Pengaruh dan kontrol orang tua Trinh et al. 2009 menemukan bahwa orang tua merasa
membicarakan seks dengan anak akan mendorong anak melakukan seks
sebelum mereka siap. Orang tua juga merasa mendiskusikan seks dapat merusak anak muda. Anak menangkap gelagat ini sehingga mereka enggan
mendiskusikan seks dengan orang tua karena takut dianggap ingin atau sudah aktif secara seksual Bastien et al., 2011; Walker, 2004. Sementara
Wamoyi et al. 2010 menemukan adanya orang tua yang merasa tidak dekat dengan anak sehingga merasa akan sia-sia membicarakan seks dengan
anaknya karena tidak akan didengarkan. Menurut Trinh et al. dalam keluarga yang tidak memiliki relasi erat, anak cenderung enggan
membicarakan seks dengan orang tuanya. g.

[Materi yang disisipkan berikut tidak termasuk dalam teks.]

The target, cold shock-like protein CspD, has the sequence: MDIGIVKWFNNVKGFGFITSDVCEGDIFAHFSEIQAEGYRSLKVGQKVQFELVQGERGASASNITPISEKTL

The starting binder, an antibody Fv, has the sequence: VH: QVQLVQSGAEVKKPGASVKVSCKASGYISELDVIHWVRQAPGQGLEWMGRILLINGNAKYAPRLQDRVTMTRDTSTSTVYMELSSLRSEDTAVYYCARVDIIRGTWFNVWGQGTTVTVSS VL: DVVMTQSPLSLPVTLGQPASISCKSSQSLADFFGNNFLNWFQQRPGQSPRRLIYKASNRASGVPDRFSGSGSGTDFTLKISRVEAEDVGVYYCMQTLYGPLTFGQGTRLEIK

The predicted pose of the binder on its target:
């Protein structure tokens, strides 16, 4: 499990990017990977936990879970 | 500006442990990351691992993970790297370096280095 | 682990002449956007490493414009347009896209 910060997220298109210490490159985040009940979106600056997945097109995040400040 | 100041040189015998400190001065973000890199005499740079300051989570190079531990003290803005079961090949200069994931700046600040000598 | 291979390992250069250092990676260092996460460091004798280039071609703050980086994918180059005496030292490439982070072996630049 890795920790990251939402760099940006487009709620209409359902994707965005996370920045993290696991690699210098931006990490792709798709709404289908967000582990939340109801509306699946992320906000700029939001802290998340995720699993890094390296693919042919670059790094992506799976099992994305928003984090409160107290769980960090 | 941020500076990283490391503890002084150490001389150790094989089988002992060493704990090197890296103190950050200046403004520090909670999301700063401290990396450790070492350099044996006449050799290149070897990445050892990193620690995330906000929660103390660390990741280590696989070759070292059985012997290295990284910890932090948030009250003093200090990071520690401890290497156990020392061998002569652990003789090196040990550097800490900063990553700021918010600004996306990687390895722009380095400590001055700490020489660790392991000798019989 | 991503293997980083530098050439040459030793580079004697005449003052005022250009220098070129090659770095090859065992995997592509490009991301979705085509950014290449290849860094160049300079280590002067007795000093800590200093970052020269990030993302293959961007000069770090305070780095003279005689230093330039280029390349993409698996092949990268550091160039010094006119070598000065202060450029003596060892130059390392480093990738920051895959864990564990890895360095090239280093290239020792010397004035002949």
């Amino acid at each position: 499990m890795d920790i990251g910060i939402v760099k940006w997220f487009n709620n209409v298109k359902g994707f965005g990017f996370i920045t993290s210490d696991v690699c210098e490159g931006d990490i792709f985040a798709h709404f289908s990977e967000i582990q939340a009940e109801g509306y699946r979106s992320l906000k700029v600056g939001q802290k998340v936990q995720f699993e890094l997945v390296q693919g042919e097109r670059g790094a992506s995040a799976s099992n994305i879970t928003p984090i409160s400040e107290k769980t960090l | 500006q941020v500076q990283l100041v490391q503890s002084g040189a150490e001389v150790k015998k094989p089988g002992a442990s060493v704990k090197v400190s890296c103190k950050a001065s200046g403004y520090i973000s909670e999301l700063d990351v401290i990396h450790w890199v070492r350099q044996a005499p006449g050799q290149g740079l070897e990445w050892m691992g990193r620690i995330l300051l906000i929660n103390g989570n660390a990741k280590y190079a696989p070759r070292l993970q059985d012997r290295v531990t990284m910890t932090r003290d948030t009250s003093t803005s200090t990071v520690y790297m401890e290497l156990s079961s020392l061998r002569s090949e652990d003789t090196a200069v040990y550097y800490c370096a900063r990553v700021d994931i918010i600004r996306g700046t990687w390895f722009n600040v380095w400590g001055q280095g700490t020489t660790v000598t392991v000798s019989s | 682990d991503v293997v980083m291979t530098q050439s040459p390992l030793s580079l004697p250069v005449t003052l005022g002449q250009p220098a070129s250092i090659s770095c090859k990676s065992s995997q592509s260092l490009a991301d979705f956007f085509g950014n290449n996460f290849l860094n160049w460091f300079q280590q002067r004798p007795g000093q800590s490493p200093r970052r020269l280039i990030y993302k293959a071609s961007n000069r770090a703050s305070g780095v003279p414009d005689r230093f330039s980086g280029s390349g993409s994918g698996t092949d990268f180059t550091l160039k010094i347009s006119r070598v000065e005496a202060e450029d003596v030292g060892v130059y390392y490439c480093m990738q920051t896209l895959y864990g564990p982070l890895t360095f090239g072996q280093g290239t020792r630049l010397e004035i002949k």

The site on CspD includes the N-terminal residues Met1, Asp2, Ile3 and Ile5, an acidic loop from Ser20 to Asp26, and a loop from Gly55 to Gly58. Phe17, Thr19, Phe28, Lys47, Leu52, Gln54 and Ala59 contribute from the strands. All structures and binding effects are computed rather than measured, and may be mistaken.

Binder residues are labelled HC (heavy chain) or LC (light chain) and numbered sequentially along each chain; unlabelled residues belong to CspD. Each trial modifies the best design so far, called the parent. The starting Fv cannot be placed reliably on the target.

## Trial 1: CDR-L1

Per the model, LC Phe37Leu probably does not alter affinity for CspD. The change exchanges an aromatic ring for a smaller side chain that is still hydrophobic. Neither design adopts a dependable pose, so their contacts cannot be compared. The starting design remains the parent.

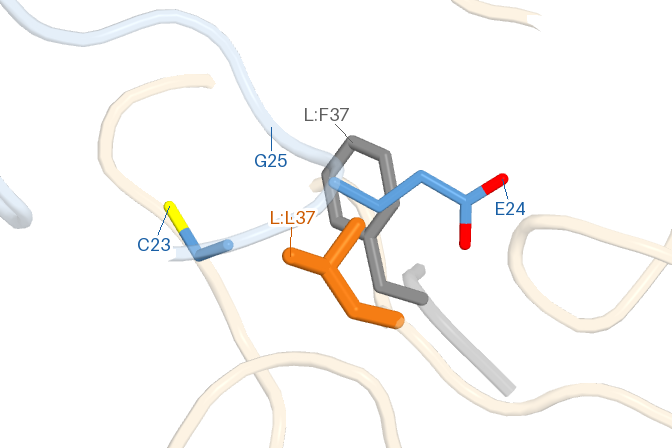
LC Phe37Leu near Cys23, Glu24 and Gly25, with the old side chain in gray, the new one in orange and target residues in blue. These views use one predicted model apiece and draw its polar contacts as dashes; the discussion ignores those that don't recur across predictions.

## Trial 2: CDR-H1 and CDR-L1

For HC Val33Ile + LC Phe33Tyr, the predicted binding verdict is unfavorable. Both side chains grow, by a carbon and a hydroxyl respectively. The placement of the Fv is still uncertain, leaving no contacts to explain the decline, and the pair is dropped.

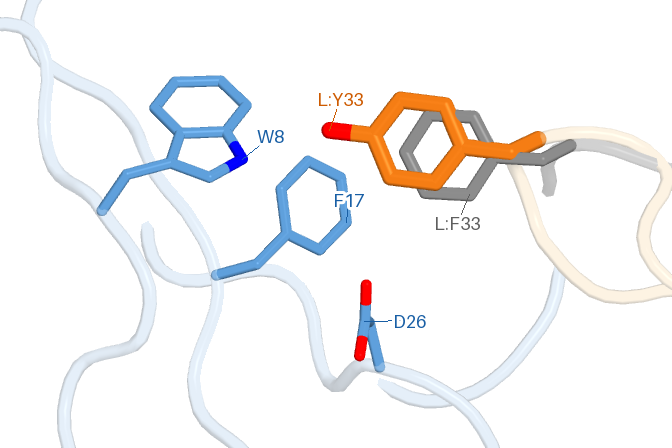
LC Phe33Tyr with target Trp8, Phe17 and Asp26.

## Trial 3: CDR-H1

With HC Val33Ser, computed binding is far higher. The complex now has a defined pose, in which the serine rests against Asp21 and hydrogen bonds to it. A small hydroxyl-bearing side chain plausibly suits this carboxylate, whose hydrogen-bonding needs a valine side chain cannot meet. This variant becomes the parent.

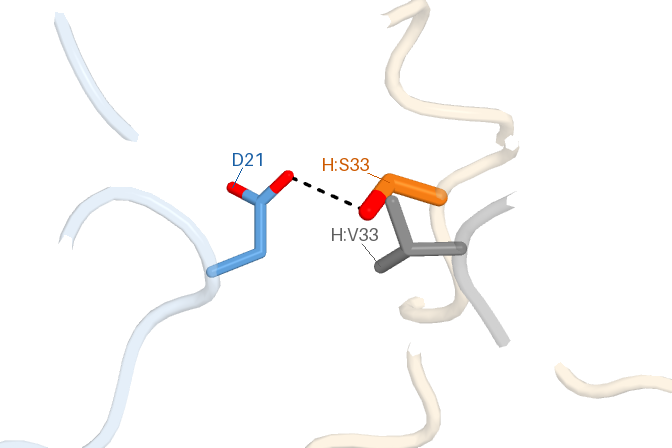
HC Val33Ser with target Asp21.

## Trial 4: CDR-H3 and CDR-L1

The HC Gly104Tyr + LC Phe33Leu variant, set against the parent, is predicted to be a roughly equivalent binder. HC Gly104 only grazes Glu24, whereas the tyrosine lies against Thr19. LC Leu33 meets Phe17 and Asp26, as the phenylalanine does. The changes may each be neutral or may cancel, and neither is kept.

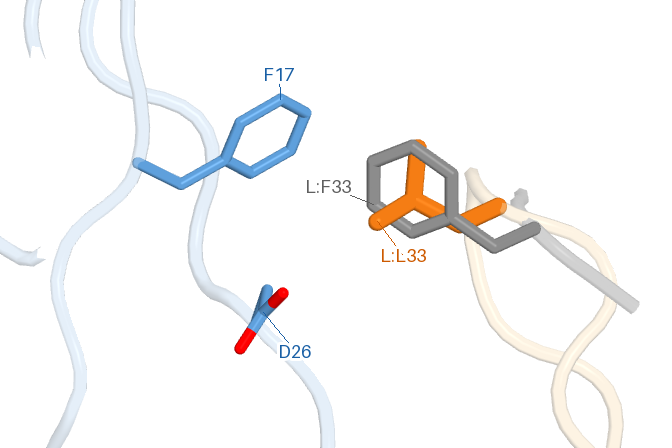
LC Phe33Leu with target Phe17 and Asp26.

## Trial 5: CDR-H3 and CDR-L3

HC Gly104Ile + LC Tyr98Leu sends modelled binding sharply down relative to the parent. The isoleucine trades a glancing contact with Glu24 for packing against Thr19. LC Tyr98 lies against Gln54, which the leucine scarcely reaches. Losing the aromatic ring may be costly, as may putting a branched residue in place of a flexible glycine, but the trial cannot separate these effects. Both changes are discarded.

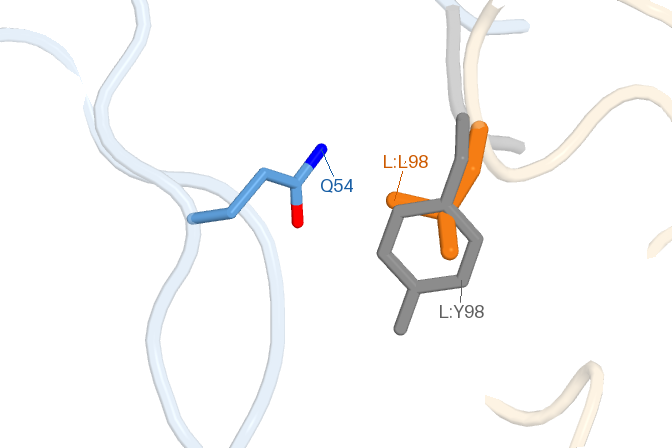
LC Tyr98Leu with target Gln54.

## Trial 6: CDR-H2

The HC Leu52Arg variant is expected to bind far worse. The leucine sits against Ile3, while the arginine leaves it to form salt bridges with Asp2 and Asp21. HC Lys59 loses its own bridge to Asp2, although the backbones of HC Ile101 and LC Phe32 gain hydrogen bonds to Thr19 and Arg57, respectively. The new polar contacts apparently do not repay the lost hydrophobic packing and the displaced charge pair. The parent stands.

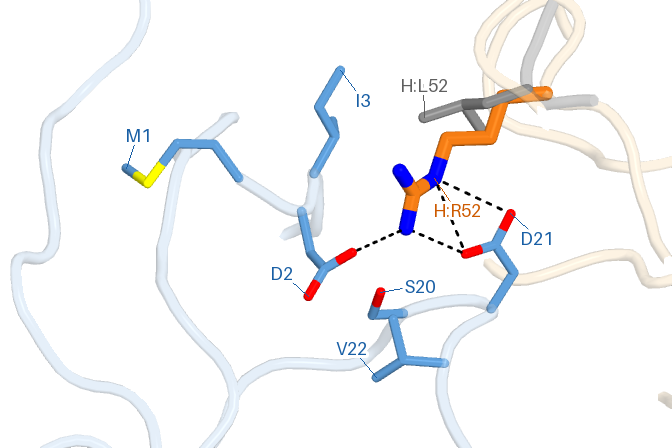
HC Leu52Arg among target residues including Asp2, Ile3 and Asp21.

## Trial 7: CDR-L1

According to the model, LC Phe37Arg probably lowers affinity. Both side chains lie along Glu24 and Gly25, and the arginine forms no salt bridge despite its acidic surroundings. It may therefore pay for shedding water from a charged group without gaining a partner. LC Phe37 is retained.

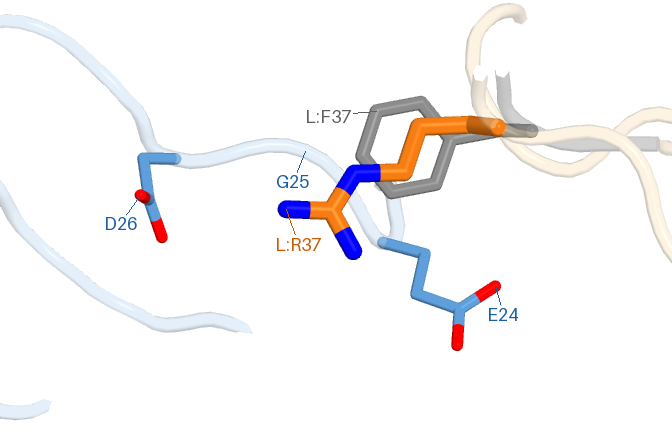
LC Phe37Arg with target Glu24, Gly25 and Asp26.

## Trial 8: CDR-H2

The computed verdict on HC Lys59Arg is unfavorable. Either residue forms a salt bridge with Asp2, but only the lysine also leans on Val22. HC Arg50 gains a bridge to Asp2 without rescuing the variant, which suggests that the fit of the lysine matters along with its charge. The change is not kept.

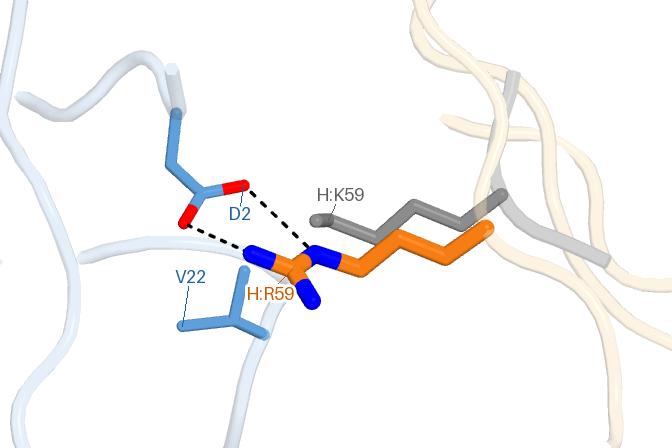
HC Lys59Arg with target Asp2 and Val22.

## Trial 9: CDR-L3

Penerimaan orang tua atas seksualitas remaja Trinh et al. 2009 menemukan bahwa orang tua merasa anak-anak
mereka belum cukup dewasa untuk belajar isu seksual, atau terlalu muda untuk terlibat aktivitas seksual. Orang tua juga memiliki persepsi bahwa
anaknya tidak aktif secara seksual Trinh et al., 2009; Wamoyi et al., 2010 sehingga tidak perlu mendiskusikan seks.
h. Usia dan perkembangan anak
Orang tua dapat mengalami kesulitan dalam menentukan informasi yang tepat terkait usia anak. Menurut Kirkman et al. 2005, jika informasi
diberikan saat anak terlalu muda, maka mereka mungkin tidak akan paham atau ingat. Jika orang tua merasa anak terlalu muda untuk belajar suatu hal
maka orang tua tidak akan menjawab pertanyaan anaknya dengan penuh dan jelas Walker, 2001.
i. Kesulitan orang tua dalam membicarakan topik-topik spesifik
Orang tua dapat mengalami dilema membicarakan topik tertentu saat mereka memiliki nilai yang bertentangan. Misalnya membicarakan
penggunaan kondom saat berhubungan seks padahal mereka ingin anaknya berpantang. Jerman Constantine, 2010.
Selain itu hal lain yang berpotensi menghambat terjadinya pendidikan seks adalah merasa bahwa anak sudah memiliki sumber pengetahuan yang
memadai dan pendidikan seks merupakan tanggung jawab pihak lain, seperti pasangan atau sekolah Ha Fisher, 2011; Walker, 2001, 2004.